The economics of moving to Gigabit Ethernet get more attractive

Many companies are upgrading selectively. Natural gas producer Chesapeake Energy Corp. last year migrated from an asynchronous transfer mode network to an Extreme Networks Inc. BlackDiamond Gigabit Ethernet platform because several key vendors were no longer supporting the ATM equipment. The company has about 70% of its servers connected to a 10-Gigabit Ethernet backbone, says network supervisor Bryan Sagebiel. Most of Chesapeake Energy's employees are linked to the network at 10 Mbps or 100 Mbps, but a dozen workstations that run bandwidth-hungry geophysical modeling applications and regularly upload and download massive seismic data files are linked at gigabit speeds. For now, that's all that's required.

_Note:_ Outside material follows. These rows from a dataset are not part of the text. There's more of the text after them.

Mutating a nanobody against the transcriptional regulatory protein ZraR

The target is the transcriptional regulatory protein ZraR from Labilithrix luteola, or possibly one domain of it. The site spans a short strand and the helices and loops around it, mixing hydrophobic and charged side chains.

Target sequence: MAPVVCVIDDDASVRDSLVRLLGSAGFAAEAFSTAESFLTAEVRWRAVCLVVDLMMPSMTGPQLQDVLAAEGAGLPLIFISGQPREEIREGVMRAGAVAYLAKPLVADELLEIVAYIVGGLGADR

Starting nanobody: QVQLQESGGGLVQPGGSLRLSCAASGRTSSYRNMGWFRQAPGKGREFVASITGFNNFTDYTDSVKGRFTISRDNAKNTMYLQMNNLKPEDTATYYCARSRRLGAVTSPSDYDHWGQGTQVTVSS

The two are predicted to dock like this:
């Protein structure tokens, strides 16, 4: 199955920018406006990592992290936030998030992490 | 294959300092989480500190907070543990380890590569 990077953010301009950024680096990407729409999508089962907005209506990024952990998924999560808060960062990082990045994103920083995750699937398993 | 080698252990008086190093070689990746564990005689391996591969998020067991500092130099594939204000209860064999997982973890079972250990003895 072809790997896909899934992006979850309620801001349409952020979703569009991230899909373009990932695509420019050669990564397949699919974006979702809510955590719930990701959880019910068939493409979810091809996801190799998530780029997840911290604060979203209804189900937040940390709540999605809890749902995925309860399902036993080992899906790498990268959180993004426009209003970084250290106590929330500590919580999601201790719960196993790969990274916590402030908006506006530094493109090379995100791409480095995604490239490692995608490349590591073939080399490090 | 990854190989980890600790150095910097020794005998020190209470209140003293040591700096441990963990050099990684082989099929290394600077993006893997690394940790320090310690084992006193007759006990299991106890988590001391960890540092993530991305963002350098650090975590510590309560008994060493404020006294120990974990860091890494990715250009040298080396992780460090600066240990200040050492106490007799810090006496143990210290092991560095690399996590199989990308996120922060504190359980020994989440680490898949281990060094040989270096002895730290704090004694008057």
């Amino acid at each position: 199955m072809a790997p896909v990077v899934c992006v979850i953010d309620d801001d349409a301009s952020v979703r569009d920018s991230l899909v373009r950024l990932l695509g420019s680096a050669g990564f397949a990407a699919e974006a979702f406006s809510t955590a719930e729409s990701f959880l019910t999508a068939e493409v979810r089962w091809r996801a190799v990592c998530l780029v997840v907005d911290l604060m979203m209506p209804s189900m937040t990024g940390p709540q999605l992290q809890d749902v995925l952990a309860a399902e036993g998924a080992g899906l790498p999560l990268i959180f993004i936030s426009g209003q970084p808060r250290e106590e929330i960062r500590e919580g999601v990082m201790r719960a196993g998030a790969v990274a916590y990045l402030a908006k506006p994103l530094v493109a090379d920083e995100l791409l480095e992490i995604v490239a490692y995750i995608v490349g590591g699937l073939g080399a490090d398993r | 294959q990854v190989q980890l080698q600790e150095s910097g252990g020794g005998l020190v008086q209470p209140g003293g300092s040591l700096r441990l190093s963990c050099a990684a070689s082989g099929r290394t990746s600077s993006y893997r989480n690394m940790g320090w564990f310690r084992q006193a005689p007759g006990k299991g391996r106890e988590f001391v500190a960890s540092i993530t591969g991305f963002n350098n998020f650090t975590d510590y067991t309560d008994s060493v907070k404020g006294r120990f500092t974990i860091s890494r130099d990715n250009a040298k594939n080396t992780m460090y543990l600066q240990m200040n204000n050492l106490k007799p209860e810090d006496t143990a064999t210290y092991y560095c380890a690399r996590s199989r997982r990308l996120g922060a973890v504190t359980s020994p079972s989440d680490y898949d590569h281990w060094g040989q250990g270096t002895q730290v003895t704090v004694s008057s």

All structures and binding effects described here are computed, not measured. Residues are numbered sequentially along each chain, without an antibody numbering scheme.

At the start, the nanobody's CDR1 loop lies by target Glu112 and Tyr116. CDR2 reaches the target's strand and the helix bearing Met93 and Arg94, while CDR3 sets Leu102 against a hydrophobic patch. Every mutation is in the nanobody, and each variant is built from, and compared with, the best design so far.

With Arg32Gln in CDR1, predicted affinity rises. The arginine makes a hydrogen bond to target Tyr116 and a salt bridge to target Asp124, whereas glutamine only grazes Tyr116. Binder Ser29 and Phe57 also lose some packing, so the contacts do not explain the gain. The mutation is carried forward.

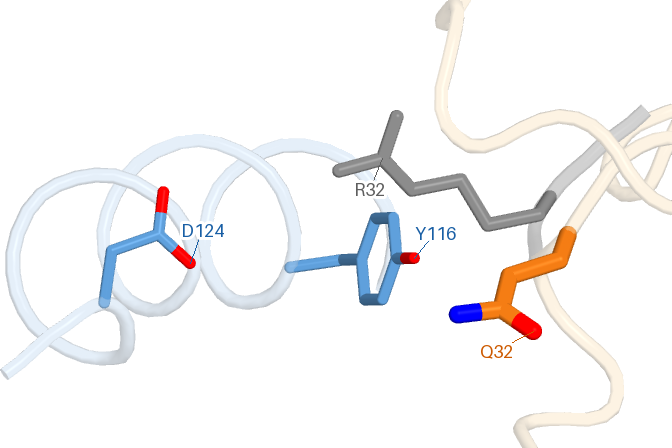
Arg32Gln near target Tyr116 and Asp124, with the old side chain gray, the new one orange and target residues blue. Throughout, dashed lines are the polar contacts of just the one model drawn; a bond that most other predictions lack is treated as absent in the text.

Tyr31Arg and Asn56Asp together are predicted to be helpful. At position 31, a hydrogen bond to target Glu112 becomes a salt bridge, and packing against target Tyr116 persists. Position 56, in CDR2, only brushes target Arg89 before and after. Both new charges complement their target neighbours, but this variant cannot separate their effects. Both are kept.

But Sagebiel says he's prepared to upgrade "as the need arises."

Argonne National Laboratory in Illinois is upgrading to Gigabit Ethernet and has already deployed a high-speed Cisco Systems Catalyst 6509 switch in its network core. The lab, operated by the U.S. Department of Energy, is home to 4,000 scientists who run high-bandwidth applications, including data collection, climatology, and research. Over the next two years, the lab will roll out Gigabit Ethernet to every desk, even though not everyone needs that kind of bandwidth. "There's value in having 10/100/1000 [Mbps] style flexibility," says Scott Pinkerton, Argonne's networking solutions manager, because it's hard to know who will wind up sitting where and what amount of bandwidth they'll need.

PC vendors are helping drive the move to faster networks by equipping their new systems for the higher speeds. "There are new triple-speed [network-interface cards] in most all of the new PCs and laptops," says analyst Nick Lippis, president of consulting firm Lippis Enterprises. "There's actually a huge amount of gigabit availability out there."

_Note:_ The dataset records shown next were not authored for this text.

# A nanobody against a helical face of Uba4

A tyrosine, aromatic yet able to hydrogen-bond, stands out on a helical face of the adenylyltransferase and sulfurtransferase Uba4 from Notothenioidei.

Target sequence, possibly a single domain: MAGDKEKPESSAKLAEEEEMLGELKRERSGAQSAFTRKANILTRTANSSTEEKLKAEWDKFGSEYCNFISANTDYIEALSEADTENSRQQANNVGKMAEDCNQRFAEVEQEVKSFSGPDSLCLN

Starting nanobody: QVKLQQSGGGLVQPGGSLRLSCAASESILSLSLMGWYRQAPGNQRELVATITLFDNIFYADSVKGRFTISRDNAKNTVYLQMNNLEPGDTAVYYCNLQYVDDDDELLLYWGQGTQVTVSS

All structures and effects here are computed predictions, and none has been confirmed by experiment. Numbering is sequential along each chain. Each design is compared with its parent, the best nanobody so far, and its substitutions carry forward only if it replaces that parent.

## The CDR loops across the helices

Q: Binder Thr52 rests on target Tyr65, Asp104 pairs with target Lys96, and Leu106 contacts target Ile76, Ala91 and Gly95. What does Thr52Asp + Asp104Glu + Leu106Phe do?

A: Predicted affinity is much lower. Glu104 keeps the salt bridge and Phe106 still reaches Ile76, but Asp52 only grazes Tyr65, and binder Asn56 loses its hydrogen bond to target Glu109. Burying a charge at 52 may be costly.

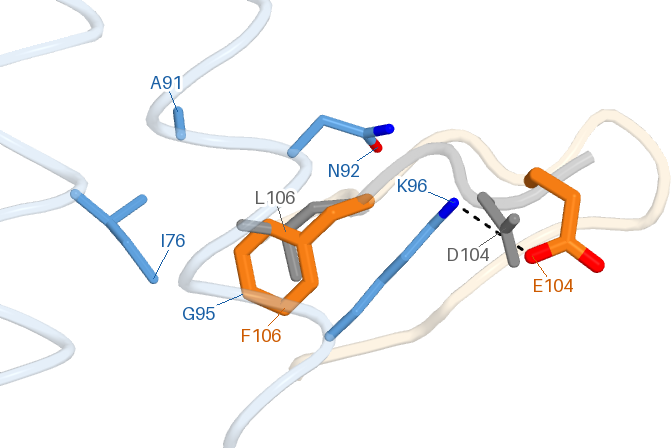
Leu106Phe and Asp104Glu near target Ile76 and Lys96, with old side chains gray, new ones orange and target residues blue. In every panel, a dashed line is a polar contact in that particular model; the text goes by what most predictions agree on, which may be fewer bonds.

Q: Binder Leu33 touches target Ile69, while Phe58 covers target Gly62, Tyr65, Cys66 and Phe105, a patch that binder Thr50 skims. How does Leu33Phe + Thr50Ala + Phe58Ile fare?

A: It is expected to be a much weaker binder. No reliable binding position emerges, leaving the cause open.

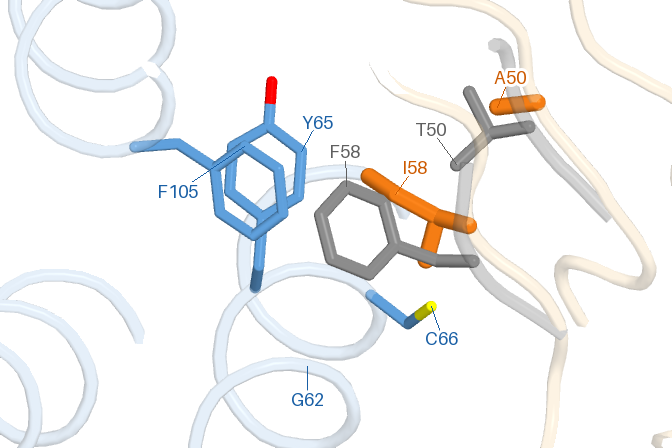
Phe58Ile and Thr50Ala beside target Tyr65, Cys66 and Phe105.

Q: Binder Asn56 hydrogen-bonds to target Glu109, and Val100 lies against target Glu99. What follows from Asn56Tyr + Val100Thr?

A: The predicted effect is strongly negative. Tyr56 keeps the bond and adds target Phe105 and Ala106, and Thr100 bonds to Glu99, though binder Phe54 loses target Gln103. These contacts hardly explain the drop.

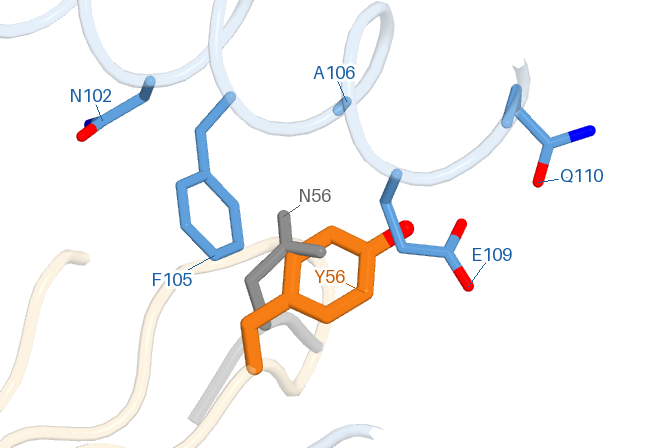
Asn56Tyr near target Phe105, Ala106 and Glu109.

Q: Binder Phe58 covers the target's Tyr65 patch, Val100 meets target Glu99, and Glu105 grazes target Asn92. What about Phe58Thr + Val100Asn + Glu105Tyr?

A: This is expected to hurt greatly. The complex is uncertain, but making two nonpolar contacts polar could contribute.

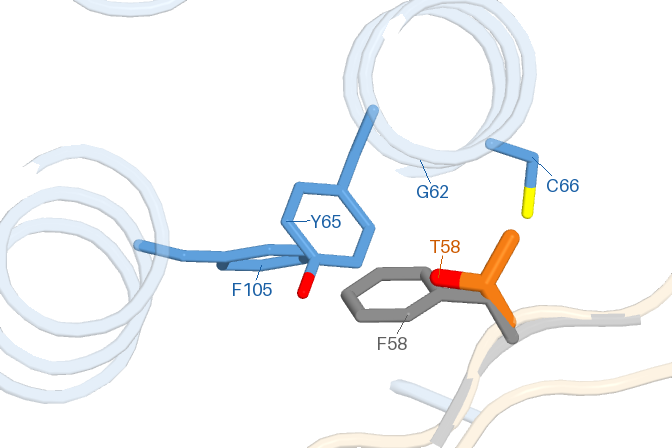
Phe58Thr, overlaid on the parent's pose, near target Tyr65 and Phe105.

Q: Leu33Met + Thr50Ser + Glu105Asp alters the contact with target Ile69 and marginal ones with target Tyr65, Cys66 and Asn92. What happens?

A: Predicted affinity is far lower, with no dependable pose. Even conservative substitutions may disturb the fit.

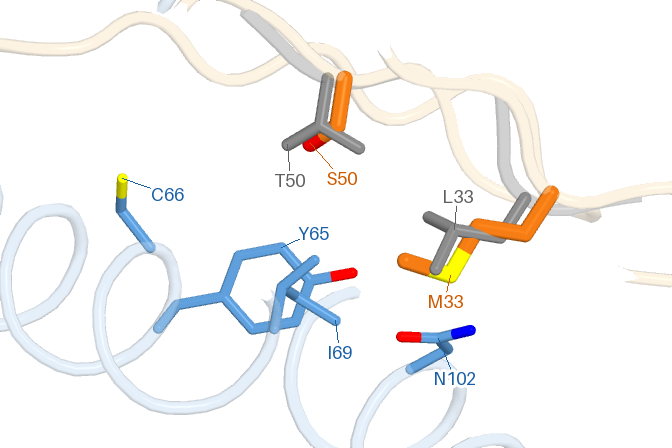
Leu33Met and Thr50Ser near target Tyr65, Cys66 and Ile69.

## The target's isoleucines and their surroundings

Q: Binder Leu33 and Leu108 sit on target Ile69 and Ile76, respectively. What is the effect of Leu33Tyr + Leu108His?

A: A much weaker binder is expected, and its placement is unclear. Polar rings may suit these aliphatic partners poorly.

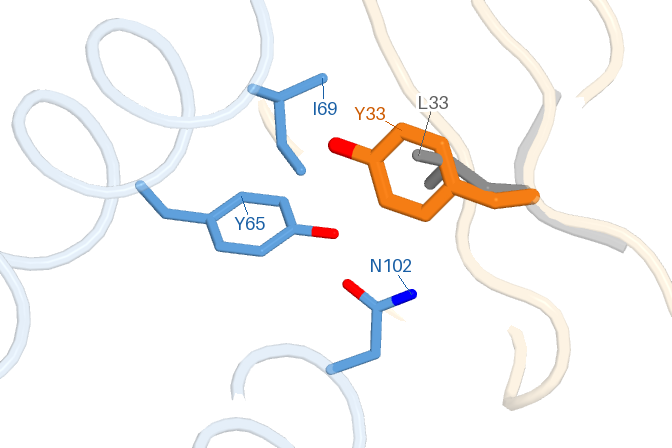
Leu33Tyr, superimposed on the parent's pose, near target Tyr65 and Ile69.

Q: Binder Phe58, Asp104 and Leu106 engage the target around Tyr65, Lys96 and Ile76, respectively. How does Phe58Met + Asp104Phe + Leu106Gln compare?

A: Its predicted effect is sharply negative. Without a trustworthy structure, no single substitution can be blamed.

Networking vendors, which have suffered from slow sales during the past few years, are beefing up their product lines to convince customers to spend again on network upgrades. Market leader Cisco last month introduced modules for its Catalyst 6500 enterprise network switch that provide Gigabit and 10-Gigabit Ethernet ports.

Such products ultimately will find a larger market, as competition continues to drive down hardware prices, and bandwidth-intensive applications begin filling network pipes. Eventually, analysts say, the standard approach will be to deploy 10-Gigabit Ethernet on the core network and Gigabit Ethernet to the desktop. "I don't think there's a flash point," says Lippis. "There's a kind of a gradual curve, a migration that happens."

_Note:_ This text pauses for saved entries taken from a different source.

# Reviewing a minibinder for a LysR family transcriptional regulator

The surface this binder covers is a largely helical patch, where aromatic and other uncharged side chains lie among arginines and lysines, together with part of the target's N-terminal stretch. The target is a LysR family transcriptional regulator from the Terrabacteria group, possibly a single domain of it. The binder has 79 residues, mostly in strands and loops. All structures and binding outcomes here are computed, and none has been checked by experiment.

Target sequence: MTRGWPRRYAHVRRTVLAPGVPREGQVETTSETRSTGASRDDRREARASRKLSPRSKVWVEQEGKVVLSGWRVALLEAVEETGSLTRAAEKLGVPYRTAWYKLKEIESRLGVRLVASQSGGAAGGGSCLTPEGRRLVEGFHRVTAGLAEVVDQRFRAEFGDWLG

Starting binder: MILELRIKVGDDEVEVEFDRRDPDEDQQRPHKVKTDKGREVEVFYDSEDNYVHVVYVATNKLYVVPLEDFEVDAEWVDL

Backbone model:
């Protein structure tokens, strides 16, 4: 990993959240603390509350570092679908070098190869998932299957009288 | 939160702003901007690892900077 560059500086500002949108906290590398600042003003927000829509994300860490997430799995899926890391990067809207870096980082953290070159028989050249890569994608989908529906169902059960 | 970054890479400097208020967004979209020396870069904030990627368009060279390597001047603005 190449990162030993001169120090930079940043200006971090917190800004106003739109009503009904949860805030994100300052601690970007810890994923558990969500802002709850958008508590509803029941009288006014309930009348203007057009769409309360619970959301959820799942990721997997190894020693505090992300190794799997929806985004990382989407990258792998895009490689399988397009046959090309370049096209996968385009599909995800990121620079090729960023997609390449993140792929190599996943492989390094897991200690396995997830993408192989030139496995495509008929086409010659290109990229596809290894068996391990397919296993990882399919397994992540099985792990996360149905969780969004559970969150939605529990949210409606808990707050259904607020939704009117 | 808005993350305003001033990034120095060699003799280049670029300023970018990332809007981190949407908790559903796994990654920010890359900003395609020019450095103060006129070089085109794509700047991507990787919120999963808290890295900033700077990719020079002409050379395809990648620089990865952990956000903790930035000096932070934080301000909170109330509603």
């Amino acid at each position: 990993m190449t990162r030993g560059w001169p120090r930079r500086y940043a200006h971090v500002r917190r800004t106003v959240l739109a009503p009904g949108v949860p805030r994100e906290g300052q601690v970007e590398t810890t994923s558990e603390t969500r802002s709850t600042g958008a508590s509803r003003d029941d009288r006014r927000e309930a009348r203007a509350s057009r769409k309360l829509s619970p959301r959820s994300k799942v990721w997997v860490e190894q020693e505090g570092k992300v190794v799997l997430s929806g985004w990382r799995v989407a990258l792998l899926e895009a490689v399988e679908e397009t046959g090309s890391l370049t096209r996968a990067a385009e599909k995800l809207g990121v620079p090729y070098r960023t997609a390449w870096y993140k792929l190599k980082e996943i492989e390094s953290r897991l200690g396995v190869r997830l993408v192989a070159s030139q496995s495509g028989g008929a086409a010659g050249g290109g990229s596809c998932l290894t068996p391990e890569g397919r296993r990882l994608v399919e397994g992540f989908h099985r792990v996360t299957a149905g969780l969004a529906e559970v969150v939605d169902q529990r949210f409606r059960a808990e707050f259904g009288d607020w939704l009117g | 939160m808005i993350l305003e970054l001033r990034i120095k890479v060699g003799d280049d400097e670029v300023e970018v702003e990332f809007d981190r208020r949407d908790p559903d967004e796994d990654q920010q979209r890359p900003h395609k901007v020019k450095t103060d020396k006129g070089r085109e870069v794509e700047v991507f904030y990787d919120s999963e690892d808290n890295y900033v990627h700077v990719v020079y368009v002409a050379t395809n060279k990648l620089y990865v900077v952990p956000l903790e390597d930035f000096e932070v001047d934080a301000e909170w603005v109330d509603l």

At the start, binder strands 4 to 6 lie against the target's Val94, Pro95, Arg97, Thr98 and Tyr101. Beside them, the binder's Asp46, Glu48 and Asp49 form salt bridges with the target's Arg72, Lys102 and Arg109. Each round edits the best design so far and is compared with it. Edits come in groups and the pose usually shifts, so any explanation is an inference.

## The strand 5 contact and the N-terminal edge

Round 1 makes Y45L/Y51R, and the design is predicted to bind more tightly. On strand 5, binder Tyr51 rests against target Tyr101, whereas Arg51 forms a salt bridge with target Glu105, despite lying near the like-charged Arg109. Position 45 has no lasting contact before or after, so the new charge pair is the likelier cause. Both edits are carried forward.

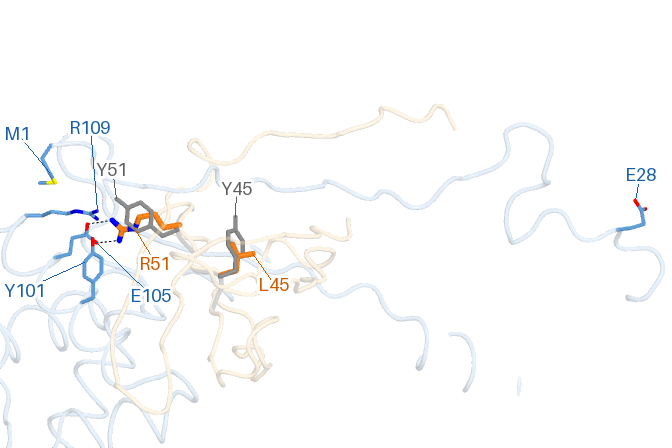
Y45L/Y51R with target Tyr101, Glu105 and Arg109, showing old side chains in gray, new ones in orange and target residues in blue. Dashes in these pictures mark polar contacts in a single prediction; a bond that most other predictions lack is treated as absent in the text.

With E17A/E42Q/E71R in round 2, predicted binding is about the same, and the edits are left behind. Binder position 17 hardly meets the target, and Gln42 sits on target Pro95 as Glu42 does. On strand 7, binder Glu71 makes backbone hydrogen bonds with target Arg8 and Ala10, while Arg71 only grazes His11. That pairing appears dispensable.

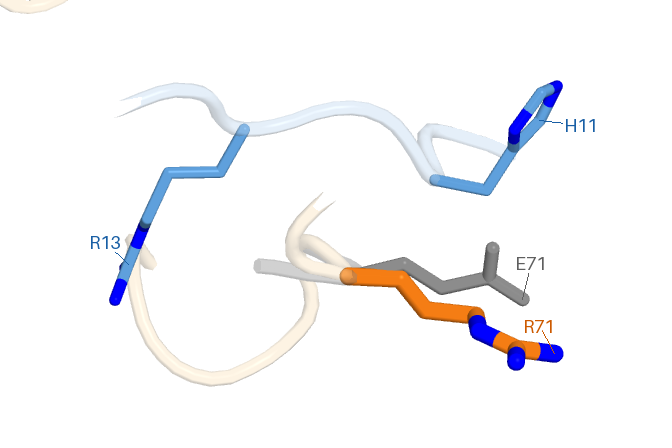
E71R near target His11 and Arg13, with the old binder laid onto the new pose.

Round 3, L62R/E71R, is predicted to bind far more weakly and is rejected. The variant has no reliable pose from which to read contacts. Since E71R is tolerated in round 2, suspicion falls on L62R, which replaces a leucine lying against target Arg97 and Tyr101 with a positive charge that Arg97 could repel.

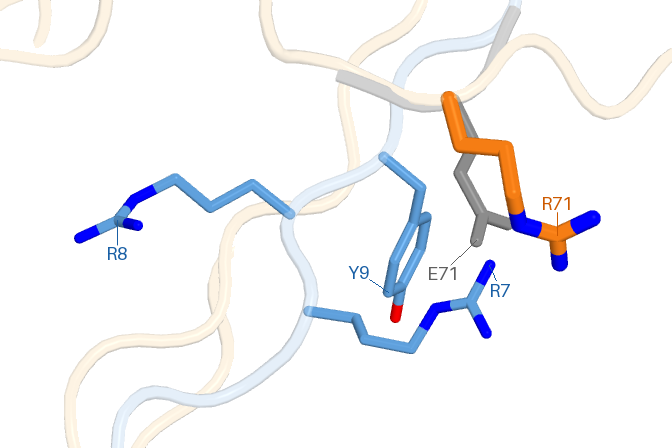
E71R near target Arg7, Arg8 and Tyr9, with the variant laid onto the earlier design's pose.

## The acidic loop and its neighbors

For Ohio State's Link, that migration needed to happen sooner rather than later. The new center was designed to be a showcase for the school's high-tech operations and aspirations, so a super-high-speed network was essential. The state-of-the-art network also can help attract talent, Link says. "From a faculty perspective, accessing streaming multimedia materials for research or lab equipment or anything across institutions is very inviting," he says. "As competitive as things are, institutions are always looking for an advantage."

Sure, Gigabit Ethernet is overkill for most companies, but that will change. Says Link, "Someday, people are going to want to utilize that bandwidth."